Vi un gran número de ángeles que traían de la ciudad gloriosas coronas: una corona para cada santo con su nombre escrito. A medida que Jesús requería las coronas, los ángeles se las presentaban, y con su propia mano derecha, el amante Jesús colocaba las coronas sobre las cabezas de sus santos. De la misma manera, los ángeles trajeron las arpas, y Jesús las presentó también a los santos. Los ángeles que dirigían, dieron el tono primeramente, y luego toda voz se elevó en alabanza agradecida y feliz, y toda mano se deslizó diestramente sobre las cuerdas de las arpas, arrancando una melodiosa música en ricos y perfectos acentos.
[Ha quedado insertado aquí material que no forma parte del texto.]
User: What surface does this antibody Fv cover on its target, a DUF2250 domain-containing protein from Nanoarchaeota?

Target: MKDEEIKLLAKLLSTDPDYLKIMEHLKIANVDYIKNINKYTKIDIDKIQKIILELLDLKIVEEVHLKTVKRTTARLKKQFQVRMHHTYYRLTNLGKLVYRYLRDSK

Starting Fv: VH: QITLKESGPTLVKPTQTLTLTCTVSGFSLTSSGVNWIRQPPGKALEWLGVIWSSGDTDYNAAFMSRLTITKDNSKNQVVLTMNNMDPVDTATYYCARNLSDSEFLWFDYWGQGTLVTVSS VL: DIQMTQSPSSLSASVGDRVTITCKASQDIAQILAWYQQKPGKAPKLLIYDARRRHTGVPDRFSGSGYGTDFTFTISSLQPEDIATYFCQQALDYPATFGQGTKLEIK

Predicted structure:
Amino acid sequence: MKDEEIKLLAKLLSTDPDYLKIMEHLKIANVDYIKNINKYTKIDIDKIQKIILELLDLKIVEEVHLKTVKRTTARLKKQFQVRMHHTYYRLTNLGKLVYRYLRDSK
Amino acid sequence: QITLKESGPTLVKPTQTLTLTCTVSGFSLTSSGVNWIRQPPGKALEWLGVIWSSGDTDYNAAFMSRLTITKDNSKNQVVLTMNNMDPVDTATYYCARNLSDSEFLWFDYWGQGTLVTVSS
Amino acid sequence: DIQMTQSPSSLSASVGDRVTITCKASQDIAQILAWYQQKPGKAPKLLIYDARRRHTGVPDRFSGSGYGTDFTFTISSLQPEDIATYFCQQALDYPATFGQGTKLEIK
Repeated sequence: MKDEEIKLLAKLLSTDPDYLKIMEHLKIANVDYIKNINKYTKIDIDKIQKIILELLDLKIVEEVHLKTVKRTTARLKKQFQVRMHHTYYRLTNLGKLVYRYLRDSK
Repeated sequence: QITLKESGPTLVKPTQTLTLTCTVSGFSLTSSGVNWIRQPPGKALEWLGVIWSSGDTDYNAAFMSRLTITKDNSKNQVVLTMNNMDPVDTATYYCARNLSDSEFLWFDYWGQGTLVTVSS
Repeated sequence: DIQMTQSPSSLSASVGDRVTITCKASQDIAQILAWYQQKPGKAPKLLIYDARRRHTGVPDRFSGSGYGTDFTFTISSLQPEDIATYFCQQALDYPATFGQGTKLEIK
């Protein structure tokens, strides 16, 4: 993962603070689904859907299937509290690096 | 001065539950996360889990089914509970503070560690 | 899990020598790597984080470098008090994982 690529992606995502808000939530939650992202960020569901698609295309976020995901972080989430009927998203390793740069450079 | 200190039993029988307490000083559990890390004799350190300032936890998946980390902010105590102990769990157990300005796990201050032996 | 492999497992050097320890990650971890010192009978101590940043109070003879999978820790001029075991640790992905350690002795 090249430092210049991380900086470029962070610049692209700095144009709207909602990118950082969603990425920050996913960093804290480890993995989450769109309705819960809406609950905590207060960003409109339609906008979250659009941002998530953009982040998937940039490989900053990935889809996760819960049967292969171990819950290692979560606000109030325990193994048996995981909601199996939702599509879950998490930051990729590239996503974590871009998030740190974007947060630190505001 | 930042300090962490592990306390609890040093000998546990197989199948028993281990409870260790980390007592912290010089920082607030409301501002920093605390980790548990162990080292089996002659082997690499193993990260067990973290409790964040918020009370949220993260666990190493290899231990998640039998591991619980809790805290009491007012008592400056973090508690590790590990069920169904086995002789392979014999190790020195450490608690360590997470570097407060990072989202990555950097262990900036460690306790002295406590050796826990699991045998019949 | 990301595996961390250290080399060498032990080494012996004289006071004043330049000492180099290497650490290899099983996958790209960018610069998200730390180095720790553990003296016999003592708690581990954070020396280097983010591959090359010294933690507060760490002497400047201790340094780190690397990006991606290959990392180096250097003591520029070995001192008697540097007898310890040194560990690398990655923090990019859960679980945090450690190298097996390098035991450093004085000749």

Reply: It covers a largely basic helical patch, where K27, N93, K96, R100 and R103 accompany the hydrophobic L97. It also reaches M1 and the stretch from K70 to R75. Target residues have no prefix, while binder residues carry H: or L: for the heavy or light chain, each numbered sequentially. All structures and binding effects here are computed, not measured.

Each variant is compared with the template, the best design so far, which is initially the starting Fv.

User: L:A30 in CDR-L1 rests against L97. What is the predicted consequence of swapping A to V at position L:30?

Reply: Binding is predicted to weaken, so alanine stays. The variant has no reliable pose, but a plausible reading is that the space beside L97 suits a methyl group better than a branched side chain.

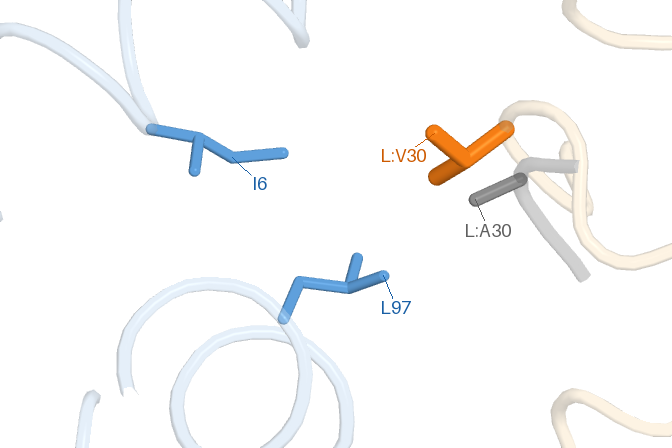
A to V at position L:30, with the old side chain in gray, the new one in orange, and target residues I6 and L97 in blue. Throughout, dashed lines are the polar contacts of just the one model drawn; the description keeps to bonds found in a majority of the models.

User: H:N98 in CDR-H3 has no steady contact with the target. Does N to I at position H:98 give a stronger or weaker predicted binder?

En la ciudad había todo lo que podía alegrar la vista. Por todas partes los ojos vieron abundante gloria. Entonces Jesús miró hacia sus santos redimidos; sus rostros estaban radiantes de gloria; y a medida que fijaba en ellos sus ojos amorosos, dijo, con voz exquisita y musical: “Veo el trabajo de mi alma y estoy satisfecho. Esta abundante gloria es vuestra, para que la gocéis eternamente. Vuestras tristezas han terminado. Ya no habrá muerte, ni habrá más llanto, ni clamor, ni dolor”…
Vi entonces a Jesús conduciendo a su pueblo hacia el árbol de la vida… En el árbol de la vida había hermosos frutos, de los cuales los santos podían participar libremente. En la ciudad había un trono muy glorioso, del cual procedía un río puro de agua de la vida transparente como cristal. A cada lado de ese río estaba el árbol de la vida, y sobre las orillas del río había otros árboles hermosos cargados de frutos…
El lenguaje humano es completamente inadecuado para intentar hacer una descripción del cielo. Cuando la escena se presenta ante mí, quedo pasmada de asombro. Arrebatada por ese supremo esplendor y esa excelente gloria, exclamo: “¡Oh, qué amor! ¡Qué maravilloso amor!” El lenguaje más exaltado no puede describir la gloria del cielo, ni las incomparables profundidades del amor de un Salvador.